All values are expressed as mean ± SD (continuous variables) or count and percentage (categorical variables). Continuous variables were compared by unpaired or paired t test or nonparametric Mann-Whitney test; categorical variables were compared with chi-square statistics or Fisher’s exact test. All p values are 2-sided, and p values <0.05 were considered statistically significant. Stepwise multiple linear regression analysis was performed to assess independent predictors for percent necrotic core of the neointima, including variables such as age, gender, follow-up time, statin treatment, C-reactive protein, diabetes mellitus, stent type (DES vs BMS), and acute coronary syndrome. In addition, interactions between follow-up time and other presenting variables were assessed. Assumptions of linear regression were confirmed by residual plots and no relevant violations were found. A p value <0.05 were considered statistically significant.

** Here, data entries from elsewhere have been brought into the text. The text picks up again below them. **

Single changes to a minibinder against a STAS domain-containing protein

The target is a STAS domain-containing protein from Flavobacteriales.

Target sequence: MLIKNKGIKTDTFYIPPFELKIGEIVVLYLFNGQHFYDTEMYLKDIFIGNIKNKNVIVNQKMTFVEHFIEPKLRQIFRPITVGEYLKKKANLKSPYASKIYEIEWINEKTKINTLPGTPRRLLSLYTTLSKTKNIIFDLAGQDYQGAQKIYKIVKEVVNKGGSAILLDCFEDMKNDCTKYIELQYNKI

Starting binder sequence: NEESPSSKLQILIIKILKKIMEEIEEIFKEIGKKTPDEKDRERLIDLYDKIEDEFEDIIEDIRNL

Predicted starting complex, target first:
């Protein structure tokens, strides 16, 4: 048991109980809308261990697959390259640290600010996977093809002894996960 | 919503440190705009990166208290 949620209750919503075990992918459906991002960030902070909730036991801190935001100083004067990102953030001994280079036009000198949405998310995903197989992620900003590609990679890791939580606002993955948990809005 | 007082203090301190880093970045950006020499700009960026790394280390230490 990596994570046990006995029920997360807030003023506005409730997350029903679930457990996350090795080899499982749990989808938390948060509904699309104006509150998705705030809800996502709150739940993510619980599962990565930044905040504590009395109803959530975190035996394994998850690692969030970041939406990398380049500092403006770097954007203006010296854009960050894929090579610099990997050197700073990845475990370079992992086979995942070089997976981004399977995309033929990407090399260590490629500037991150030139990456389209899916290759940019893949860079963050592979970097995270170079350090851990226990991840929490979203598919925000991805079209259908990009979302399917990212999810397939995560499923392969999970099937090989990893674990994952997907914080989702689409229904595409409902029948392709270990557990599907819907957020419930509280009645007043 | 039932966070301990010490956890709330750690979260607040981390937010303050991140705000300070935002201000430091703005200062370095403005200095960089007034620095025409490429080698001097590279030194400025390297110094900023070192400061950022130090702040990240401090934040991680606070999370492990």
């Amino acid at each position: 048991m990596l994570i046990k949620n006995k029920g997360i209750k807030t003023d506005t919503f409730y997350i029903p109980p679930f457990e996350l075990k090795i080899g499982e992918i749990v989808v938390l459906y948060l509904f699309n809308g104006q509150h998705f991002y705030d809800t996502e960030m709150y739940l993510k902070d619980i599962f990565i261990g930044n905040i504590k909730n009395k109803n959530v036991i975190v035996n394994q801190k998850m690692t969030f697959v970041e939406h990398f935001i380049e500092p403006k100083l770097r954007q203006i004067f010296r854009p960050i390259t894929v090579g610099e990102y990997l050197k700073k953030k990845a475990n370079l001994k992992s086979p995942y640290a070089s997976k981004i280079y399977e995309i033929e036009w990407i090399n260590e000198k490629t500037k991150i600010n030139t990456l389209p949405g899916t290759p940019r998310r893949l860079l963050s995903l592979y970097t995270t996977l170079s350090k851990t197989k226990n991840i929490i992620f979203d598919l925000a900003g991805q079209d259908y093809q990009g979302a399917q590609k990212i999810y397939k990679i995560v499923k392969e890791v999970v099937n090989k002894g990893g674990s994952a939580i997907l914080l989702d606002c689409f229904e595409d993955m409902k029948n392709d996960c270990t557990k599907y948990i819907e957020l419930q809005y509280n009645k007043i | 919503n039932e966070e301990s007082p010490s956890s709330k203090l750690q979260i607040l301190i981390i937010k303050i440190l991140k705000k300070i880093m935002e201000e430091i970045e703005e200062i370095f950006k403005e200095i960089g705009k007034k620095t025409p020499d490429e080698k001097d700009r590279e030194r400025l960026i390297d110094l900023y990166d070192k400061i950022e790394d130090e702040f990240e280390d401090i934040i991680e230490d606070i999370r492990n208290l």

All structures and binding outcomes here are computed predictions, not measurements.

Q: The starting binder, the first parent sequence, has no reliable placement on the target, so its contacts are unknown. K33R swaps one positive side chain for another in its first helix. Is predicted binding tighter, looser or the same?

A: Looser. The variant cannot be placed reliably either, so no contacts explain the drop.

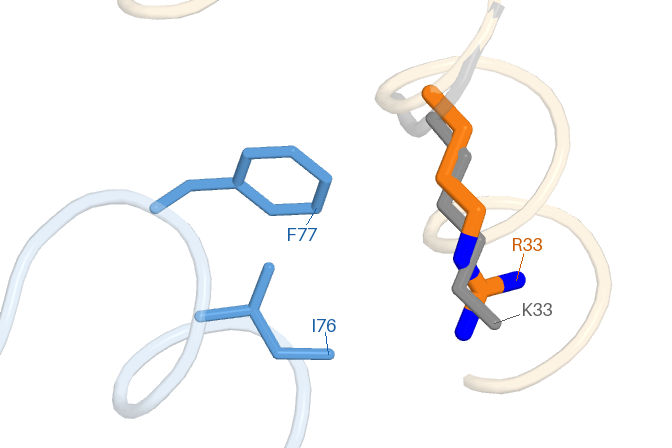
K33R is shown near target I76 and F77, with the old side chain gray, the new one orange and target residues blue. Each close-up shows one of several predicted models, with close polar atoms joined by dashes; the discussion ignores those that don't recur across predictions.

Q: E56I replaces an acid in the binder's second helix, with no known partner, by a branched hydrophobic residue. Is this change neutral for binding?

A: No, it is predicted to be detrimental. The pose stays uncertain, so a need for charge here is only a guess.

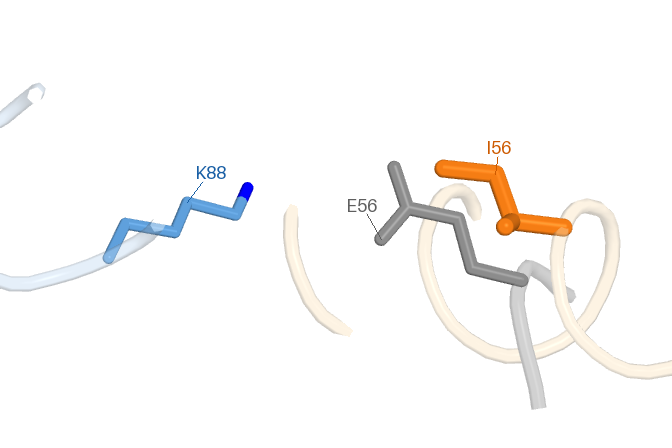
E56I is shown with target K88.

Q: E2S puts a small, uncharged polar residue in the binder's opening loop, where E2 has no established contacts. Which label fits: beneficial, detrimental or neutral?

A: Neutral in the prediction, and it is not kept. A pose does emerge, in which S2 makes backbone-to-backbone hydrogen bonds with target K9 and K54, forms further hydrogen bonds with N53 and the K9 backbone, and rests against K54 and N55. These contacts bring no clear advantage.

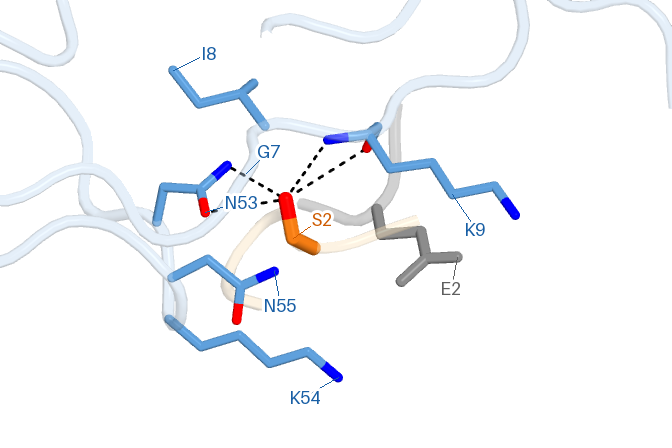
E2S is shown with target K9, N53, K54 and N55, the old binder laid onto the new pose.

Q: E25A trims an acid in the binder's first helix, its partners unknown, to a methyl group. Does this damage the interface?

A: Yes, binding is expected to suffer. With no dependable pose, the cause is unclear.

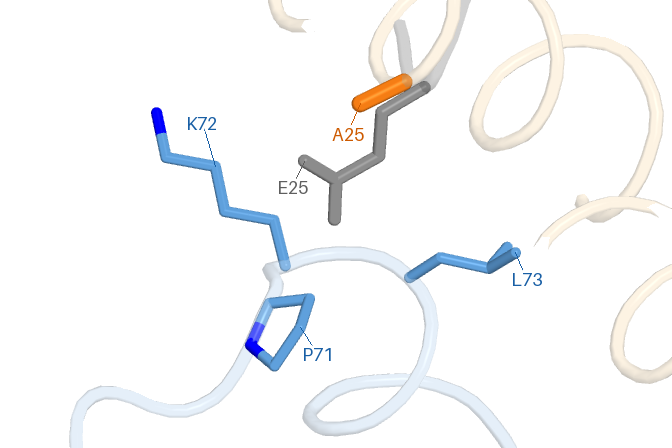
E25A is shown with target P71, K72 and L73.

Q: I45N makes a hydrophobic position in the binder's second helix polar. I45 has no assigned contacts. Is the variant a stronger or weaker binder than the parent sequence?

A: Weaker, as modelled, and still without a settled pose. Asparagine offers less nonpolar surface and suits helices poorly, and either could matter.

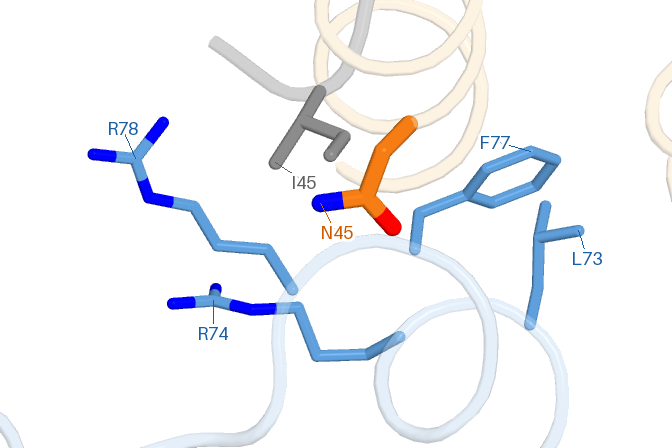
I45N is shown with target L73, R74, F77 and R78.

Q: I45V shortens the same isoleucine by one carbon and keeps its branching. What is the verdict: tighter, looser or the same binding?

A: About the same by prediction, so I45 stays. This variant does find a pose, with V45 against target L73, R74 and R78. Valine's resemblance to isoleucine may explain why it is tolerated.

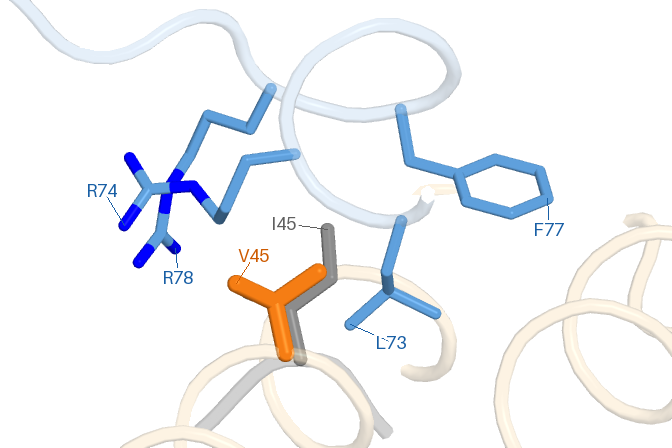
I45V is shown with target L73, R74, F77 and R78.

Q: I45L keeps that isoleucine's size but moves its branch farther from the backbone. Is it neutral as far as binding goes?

All statistical analyses were performed using SAS 9.1 (SAS Institute, Cary, North Carolina).
Results
Clinical and lesion characteristics and IVUS data are presented in Tables 1 and 2 . There were 47 BMS-treated lesions and 70 DES-treated lesions (24 lesions with sirolimus-eluting stents and 46 lesions with paclitaxel-eluting stents). Overall, follow-up time from implantation to ISR and VH-IVUS imaging was 24.1 ± 27.3 months; however, follow-up time in BMS-treated lesions (43.5 ± 33.8 months, range 94.4 to 119.2) was longer than in DES-treated lesions (11.1 ± 7.8 months, range 4.2 to 33.1, p <0.001).